======== GIVEN INFORMATION

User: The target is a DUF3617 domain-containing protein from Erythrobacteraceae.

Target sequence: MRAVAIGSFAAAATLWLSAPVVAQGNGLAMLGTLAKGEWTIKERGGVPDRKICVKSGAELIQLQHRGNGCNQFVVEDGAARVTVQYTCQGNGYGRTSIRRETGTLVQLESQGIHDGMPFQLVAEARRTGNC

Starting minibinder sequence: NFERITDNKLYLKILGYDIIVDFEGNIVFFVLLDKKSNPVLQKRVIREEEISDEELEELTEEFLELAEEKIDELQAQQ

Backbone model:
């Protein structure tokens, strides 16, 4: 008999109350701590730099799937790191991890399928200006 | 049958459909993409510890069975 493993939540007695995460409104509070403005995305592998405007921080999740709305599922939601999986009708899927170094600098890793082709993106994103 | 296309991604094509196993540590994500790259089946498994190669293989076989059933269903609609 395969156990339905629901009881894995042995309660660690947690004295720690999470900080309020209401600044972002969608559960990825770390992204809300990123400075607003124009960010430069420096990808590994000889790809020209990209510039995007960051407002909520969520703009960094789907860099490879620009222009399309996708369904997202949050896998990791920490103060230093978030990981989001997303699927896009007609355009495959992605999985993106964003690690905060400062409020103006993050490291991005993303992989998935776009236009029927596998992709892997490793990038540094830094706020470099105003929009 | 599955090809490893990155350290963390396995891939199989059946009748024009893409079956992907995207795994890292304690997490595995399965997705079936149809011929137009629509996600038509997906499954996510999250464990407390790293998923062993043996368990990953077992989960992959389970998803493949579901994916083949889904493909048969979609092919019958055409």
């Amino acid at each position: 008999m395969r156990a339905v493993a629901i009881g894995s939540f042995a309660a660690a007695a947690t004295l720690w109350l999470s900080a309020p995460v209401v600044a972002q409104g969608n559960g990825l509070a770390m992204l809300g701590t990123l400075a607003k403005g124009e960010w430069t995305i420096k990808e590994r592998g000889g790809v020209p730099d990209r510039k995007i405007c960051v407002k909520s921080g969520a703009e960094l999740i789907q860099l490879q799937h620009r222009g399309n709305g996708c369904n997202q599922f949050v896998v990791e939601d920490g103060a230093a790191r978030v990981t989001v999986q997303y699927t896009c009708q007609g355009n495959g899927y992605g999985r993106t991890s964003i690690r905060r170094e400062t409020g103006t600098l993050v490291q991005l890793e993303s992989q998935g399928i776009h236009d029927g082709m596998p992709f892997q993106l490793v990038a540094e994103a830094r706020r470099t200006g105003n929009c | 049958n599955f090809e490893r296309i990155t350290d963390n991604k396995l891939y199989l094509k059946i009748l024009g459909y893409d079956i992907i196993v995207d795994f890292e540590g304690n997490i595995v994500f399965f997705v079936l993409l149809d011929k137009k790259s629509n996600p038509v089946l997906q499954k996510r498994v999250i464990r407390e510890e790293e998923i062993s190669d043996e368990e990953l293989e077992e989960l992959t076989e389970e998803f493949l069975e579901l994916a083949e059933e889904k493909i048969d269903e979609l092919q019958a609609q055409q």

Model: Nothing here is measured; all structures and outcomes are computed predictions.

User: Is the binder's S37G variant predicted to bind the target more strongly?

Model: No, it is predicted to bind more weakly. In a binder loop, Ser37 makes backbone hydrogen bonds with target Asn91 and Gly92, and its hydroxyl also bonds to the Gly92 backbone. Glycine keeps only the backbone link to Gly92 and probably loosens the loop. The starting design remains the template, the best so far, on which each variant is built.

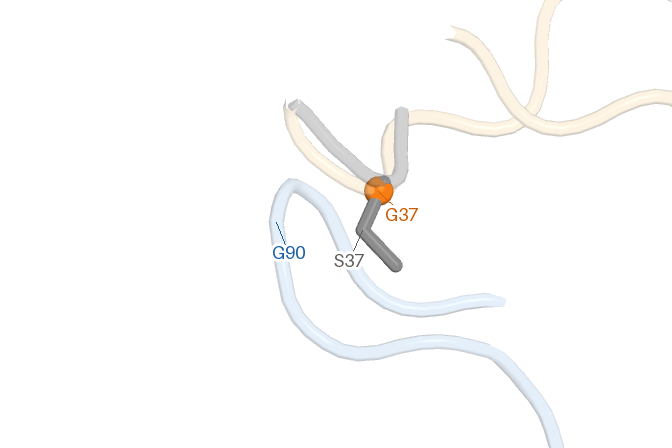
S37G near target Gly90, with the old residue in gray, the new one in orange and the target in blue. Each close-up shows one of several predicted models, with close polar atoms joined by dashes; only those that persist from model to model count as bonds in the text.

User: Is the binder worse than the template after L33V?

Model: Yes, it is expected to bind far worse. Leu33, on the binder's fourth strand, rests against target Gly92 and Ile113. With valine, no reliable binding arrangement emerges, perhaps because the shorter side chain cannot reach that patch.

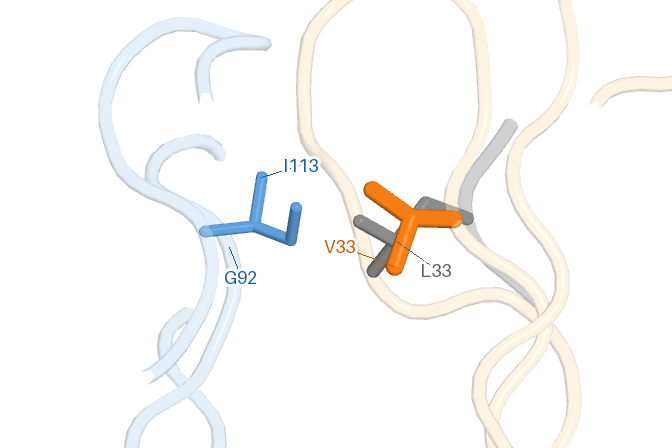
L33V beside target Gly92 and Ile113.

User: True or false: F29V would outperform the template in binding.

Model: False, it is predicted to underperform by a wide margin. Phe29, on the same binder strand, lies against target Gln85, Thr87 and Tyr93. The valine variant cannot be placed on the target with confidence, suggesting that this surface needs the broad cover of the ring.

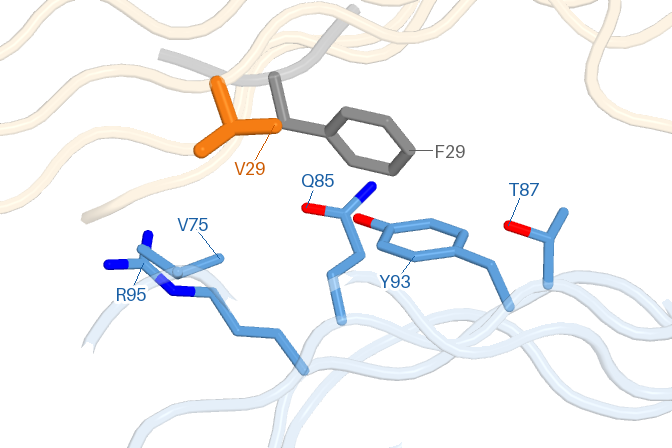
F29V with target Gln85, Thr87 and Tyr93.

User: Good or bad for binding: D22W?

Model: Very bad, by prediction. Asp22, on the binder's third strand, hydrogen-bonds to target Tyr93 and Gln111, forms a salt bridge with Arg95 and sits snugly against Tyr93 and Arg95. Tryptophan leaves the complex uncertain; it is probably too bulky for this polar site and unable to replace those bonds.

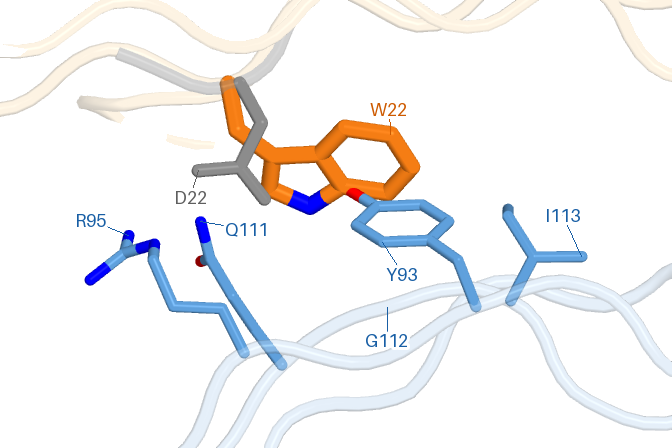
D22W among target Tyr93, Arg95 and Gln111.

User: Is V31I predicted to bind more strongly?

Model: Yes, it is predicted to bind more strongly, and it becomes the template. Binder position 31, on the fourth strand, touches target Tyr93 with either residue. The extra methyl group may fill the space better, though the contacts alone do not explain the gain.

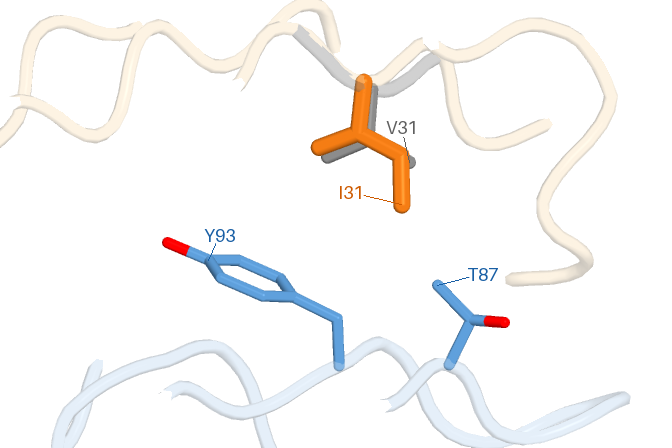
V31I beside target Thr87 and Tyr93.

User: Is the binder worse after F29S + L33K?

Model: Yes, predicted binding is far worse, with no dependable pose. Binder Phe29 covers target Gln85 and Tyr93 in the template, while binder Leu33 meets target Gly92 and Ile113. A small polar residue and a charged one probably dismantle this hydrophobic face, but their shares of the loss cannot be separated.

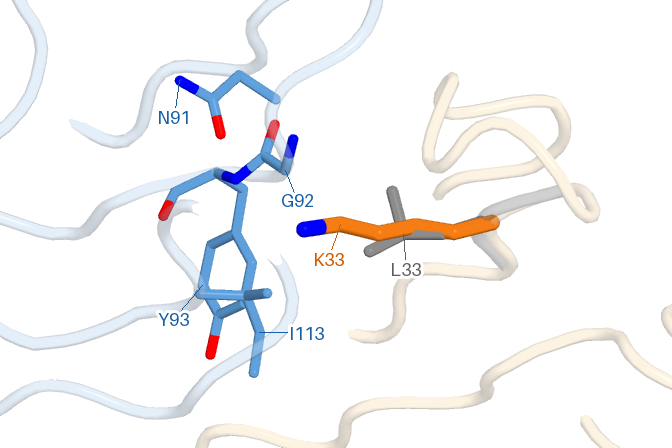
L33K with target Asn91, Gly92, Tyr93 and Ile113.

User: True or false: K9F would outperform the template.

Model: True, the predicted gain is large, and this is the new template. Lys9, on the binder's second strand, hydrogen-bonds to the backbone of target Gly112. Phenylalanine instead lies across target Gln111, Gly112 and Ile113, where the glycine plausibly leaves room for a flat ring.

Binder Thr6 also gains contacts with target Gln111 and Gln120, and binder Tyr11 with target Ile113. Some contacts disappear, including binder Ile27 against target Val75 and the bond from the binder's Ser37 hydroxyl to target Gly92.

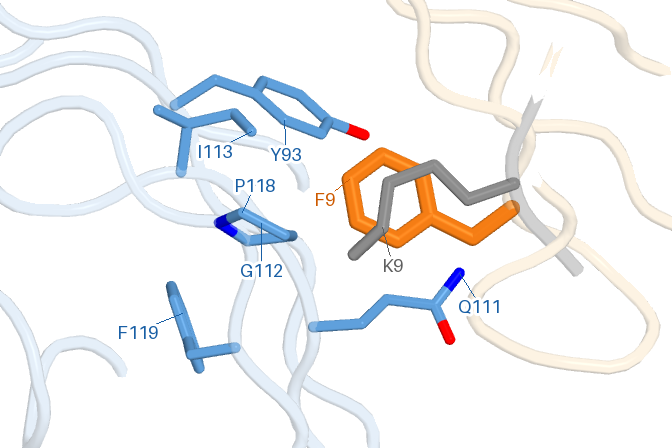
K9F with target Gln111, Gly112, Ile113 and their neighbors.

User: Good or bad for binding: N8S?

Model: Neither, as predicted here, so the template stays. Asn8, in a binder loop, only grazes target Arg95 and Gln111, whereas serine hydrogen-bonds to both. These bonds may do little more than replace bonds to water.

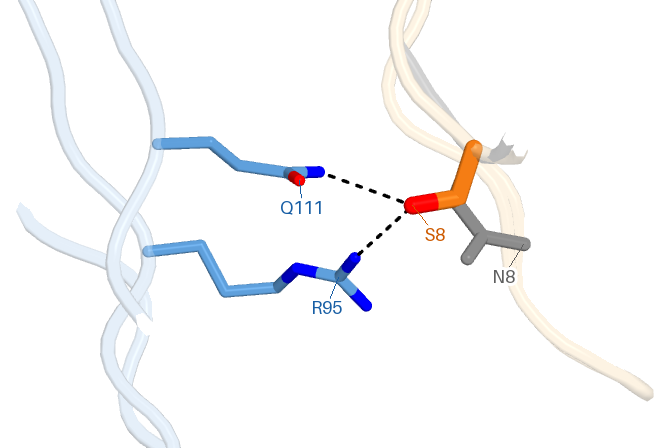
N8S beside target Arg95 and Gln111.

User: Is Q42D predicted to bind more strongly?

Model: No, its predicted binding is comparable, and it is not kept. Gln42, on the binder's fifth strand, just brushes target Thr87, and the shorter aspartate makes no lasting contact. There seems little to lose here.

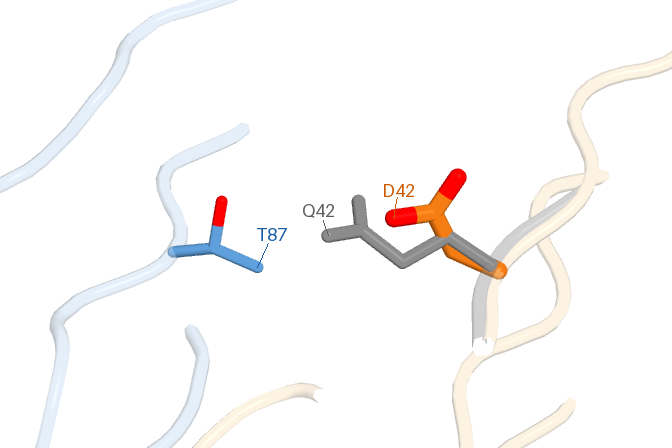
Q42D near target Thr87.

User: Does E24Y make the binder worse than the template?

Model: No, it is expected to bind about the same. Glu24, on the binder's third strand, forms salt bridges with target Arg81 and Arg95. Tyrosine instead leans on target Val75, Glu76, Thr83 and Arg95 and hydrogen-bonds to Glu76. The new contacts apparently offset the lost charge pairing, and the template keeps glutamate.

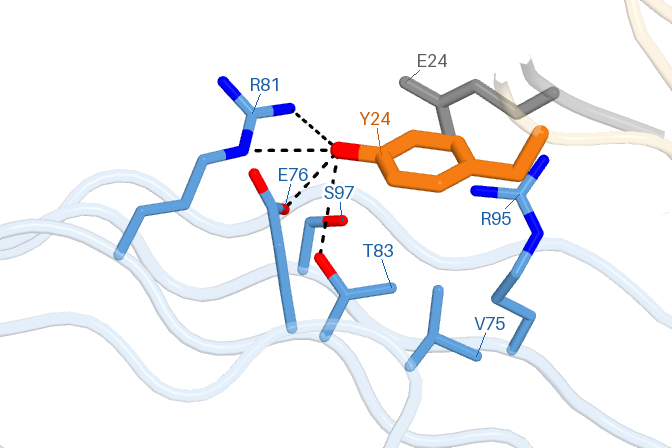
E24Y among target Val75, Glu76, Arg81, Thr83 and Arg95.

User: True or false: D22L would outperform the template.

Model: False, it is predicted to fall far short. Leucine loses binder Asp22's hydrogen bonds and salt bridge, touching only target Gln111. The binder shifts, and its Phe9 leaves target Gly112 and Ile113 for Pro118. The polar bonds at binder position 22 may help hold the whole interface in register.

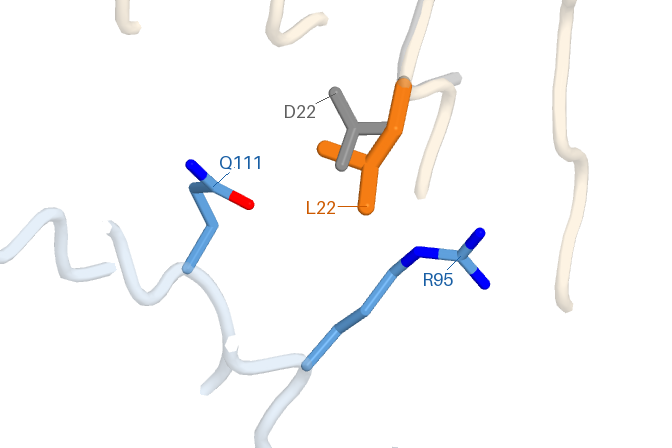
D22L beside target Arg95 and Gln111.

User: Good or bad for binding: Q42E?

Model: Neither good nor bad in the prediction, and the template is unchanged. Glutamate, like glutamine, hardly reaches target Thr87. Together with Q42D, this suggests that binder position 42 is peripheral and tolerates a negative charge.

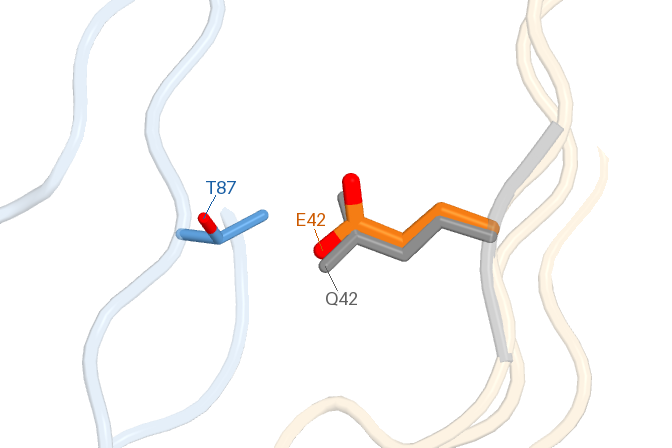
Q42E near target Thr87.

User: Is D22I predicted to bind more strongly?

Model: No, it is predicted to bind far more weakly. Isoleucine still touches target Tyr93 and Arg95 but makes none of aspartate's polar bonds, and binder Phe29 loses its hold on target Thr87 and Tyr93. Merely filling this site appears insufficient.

================

_ASSIGNMENT_.
Lines with the word "instead" in the data need counting; report the count alone.

_OUTPUT FOR THIS TASK_.
2